Adet olduğu üzere yeni bir yıla girerken bir eskisini değerlendirmek için kaleme sarılmıştım ki bundan vazgeçtim.
Zira, 2017 yılının da geride bıraktığımız yıllar gibi maalesef gerekli somut adımların atılamadığı bir yıl olduğunu düşünüyorum. Somut adımlar derken ne gibi bir beklentim olduğunu da aşağıya almak istiyorum.
Öncelikle değişmesi elimizde olmayan verileri inceleyelim.
Öyle görülüyor ABD faiz artırımına devam edecek. Bu ve siyasi risklerin birleşmesiyle kurlarda bir gevşeme olması mümkün değil. O yüzden hepimiz kurların negatif etkisini yoğun olarak hissedeceğiz. Dolayısıyla otomobil fiyatlarında geçmişte olduğu gibi kampanya dönemlerinin sona erdiğini tahmin etmek için Kahin Roubini olmaya gerek yok.

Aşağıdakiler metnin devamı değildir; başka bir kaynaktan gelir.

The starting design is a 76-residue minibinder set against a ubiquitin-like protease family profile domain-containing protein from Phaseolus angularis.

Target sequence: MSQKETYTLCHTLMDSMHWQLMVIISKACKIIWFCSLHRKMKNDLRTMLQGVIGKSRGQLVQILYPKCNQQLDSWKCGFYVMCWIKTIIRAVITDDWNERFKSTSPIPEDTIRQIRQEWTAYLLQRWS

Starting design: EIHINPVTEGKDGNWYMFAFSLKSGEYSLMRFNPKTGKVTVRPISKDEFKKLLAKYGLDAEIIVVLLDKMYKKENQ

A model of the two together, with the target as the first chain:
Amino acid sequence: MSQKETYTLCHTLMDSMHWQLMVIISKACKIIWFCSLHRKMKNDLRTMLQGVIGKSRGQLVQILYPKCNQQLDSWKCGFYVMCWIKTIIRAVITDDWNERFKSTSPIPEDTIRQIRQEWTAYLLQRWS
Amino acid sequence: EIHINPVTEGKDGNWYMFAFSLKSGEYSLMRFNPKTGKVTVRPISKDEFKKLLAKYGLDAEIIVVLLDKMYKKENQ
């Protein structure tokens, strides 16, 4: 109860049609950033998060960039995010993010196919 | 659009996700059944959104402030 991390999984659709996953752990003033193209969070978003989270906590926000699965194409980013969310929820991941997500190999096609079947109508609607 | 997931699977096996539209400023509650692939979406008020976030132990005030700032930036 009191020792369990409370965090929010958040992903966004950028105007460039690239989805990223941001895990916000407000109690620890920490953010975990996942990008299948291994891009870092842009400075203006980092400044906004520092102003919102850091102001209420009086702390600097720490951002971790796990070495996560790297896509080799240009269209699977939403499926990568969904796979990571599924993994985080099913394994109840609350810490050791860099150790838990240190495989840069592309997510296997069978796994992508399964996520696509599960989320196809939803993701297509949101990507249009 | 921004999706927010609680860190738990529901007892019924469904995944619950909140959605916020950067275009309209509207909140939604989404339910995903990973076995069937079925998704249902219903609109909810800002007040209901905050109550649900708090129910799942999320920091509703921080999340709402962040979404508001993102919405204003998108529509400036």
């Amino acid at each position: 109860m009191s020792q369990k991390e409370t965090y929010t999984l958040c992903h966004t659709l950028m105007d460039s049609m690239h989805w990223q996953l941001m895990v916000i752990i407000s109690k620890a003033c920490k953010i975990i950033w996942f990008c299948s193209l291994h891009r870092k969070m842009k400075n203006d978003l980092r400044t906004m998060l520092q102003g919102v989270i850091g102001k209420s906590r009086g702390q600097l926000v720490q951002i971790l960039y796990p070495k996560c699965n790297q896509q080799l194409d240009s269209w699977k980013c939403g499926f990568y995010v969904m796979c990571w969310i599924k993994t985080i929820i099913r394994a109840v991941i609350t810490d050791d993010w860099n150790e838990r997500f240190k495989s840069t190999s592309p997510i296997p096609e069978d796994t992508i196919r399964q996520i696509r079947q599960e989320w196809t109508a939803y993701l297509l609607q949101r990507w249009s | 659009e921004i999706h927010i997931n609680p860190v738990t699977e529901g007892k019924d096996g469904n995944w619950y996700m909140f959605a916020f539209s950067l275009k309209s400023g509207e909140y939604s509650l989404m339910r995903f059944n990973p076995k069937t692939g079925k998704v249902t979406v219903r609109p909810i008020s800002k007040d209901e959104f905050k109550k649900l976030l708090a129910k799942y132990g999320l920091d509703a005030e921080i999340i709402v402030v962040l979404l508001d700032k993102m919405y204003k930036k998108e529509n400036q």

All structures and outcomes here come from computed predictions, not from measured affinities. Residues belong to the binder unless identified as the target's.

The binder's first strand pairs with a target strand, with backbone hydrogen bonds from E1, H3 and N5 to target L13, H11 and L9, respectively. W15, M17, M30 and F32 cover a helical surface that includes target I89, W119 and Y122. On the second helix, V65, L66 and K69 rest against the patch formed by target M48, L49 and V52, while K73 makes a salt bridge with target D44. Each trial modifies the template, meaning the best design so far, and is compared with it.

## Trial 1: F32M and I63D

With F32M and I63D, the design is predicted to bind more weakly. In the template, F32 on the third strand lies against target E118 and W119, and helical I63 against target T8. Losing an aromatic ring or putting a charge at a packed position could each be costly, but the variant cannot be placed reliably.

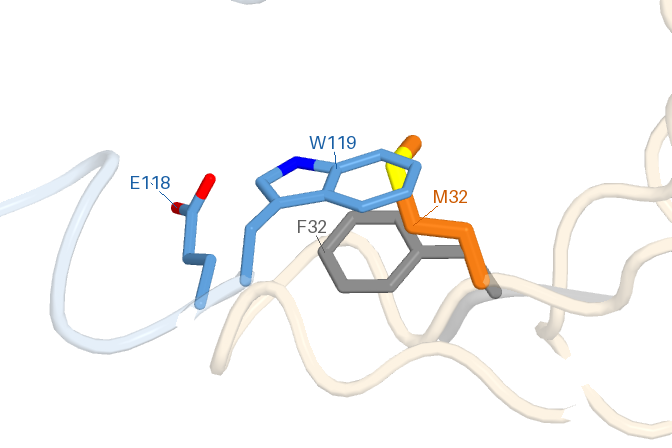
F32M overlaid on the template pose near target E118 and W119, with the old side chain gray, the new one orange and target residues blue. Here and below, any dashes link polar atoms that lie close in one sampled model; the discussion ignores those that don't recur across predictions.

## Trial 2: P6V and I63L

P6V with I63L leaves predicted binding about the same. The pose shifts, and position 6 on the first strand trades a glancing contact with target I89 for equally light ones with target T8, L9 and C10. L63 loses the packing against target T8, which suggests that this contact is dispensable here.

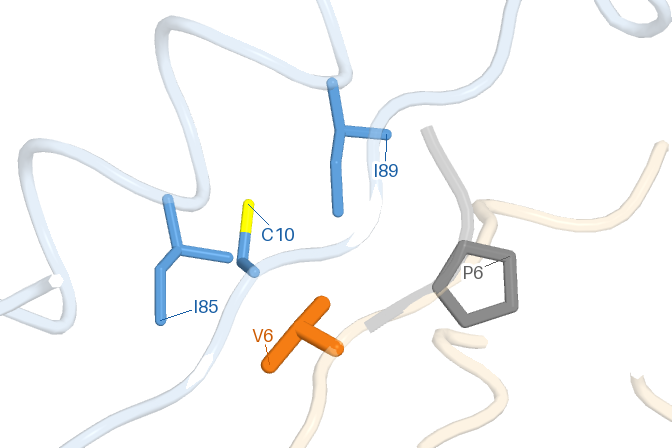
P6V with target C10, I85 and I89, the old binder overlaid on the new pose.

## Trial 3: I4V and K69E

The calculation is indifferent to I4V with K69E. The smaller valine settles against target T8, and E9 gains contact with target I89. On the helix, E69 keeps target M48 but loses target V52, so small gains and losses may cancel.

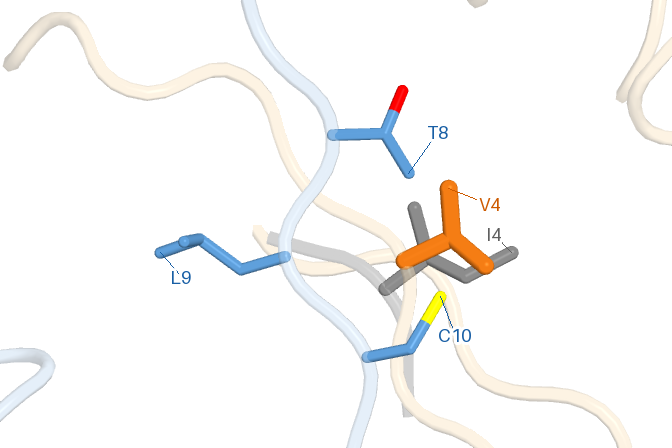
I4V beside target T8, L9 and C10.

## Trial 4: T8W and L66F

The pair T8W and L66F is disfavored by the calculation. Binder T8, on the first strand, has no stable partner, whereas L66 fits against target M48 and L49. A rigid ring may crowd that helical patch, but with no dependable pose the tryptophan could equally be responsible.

Markaların düşen karlılıkları ve artan rekabet sebebiyle tüketici dostu adımları atmaları biraz güç olacak. Bununla birlikte son dönemde basına yansıyan lakin, henüz somut bir adım atılmamış olan ÖTV düzenlemesi de revizyon yapılana kadar olan süreçte satışları etkileyecek. Zira, aracın fiyatına göre yapılan vergi düzenlemesinde, kurlardaki yükselişle birlikte bazı otomobillerin tüketiciye yansıyan fiyatları otomatik olarak artıyor.